[Start of section]

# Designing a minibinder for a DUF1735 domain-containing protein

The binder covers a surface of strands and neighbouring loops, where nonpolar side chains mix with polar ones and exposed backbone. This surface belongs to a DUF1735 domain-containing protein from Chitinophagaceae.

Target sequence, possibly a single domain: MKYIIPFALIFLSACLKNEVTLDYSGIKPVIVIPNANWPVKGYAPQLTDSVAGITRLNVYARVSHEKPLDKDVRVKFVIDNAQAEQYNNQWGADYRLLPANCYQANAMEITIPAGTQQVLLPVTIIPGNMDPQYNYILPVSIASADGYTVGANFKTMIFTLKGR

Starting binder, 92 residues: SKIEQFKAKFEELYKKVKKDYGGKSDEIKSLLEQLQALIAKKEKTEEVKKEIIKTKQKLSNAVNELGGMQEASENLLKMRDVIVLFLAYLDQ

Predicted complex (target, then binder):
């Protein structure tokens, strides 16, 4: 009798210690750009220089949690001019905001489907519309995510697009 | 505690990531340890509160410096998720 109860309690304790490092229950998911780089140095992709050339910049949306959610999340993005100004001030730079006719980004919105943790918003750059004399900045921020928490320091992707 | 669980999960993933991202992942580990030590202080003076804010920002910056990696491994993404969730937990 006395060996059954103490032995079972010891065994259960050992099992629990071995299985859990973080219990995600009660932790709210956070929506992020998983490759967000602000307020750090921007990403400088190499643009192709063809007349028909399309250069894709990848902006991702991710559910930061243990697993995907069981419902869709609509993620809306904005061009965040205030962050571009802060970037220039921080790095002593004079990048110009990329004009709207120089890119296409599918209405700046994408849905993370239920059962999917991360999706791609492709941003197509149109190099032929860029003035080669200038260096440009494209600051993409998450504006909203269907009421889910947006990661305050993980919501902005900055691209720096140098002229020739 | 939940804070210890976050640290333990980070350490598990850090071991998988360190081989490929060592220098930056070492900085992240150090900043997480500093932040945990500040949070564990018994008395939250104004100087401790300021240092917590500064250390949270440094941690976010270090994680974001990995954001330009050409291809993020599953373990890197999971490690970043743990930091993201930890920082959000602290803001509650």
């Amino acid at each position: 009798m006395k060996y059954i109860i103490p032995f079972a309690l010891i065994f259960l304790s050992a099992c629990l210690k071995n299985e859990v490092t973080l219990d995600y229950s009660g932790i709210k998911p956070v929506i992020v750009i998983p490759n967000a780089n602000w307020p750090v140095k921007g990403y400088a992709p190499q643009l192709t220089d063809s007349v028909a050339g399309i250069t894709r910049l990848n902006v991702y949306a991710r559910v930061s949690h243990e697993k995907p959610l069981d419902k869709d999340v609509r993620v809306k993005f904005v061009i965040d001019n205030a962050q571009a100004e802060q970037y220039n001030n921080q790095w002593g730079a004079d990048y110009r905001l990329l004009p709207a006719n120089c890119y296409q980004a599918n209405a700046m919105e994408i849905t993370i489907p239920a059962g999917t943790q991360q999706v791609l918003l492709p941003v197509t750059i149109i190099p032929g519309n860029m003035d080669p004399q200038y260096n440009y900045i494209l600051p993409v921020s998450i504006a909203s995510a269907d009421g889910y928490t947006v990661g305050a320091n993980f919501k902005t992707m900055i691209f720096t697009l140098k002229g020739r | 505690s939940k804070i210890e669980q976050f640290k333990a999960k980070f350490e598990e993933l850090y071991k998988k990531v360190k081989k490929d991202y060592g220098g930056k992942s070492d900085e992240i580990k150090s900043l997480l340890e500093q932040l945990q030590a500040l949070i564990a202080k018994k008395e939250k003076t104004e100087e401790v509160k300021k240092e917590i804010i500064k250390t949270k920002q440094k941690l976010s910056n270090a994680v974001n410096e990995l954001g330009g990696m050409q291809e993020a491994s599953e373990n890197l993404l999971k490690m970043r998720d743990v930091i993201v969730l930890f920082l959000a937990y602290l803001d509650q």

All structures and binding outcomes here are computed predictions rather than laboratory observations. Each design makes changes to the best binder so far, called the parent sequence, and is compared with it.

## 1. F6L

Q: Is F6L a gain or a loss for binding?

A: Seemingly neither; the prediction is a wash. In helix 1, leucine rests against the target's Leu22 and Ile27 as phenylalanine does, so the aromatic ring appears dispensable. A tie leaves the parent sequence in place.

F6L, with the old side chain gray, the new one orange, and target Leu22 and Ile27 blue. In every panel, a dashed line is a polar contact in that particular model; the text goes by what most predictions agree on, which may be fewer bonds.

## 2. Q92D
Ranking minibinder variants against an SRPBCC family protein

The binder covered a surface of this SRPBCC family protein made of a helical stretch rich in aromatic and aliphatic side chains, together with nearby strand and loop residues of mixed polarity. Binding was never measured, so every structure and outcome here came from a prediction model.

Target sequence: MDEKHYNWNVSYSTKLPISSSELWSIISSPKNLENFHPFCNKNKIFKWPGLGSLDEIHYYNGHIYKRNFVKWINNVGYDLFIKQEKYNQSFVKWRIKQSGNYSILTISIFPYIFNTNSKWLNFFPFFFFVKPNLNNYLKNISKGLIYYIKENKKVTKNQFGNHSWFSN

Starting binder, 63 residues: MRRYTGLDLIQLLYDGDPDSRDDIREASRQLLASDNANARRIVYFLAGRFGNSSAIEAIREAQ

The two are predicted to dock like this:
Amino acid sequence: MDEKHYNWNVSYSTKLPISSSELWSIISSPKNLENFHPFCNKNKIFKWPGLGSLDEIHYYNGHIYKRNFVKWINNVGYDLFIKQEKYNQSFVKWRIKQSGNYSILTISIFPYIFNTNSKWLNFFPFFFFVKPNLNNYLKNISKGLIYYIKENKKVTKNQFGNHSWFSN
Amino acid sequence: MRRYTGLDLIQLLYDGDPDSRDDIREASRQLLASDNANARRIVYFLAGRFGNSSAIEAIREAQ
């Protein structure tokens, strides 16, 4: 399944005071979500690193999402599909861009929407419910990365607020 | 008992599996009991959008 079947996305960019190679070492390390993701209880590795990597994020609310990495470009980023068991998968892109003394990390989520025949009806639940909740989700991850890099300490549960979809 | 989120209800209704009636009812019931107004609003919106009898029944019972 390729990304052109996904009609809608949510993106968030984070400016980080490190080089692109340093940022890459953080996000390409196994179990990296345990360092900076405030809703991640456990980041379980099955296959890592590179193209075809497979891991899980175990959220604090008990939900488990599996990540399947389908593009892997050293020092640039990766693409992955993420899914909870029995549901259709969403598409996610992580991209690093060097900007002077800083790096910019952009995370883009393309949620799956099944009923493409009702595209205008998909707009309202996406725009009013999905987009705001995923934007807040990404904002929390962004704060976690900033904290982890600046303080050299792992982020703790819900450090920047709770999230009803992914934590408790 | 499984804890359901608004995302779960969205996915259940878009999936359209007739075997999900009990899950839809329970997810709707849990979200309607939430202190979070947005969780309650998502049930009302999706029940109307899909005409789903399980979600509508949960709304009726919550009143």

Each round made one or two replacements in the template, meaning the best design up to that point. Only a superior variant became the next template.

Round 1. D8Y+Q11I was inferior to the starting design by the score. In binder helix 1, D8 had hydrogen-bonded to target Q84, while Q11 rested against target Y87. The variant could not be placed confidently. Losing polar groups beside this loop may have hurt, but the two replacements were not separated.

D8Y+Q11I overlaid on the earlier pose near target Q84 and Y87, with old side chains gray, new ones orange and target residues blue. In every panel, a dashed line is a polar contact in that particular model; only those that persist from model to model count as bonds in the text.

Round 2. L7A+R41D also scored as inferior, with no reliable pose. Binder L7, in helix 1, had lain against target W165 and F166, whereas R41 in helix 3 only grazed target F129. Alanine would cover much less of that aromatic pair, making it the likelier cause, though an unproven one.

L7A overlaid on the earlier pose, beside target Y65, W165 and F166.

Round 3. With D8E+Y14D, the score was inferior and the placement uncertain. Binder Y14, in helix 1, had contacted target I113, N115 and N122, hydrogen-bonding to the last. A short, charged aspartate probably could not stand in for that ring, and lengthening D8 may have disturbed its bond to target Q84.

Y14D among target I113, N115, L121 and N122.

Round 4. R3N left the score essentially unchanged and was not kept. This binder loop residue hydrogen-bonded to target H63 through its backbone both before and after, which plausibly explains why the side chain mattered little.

[End of section]

**Task brief**
Lines with the word "hydrogen": copy each one from the data above.

**Reply to the task**
Round 1. D8Y+Q11I was inferior to the starting design by the score. In binder helix 1, D8 had hydrogen-bonded to target Q84, while Q11 rested against target Y87. The variant could not be placed confidently. Losing polar groups beside this loop may have hurt, but the two replacements were not separated.
Round 3. With D8E+Y14D, the score was inferior and the placement uncertain. Binder Y14, in helix 1, had contacted target I113, N115 and N122, hydrogen-bonding to the last. A short, charged aspartate probably could not stand in for that ring, and lengthening D8 may have disturbed its bond to target Q84.
Round 4. R3N left the score essentially unchanged and was not kept. This binder loop residue hydrogen-bonded to target H63 through its backbone both before and after, which plausibly explains why the side chain mattered little.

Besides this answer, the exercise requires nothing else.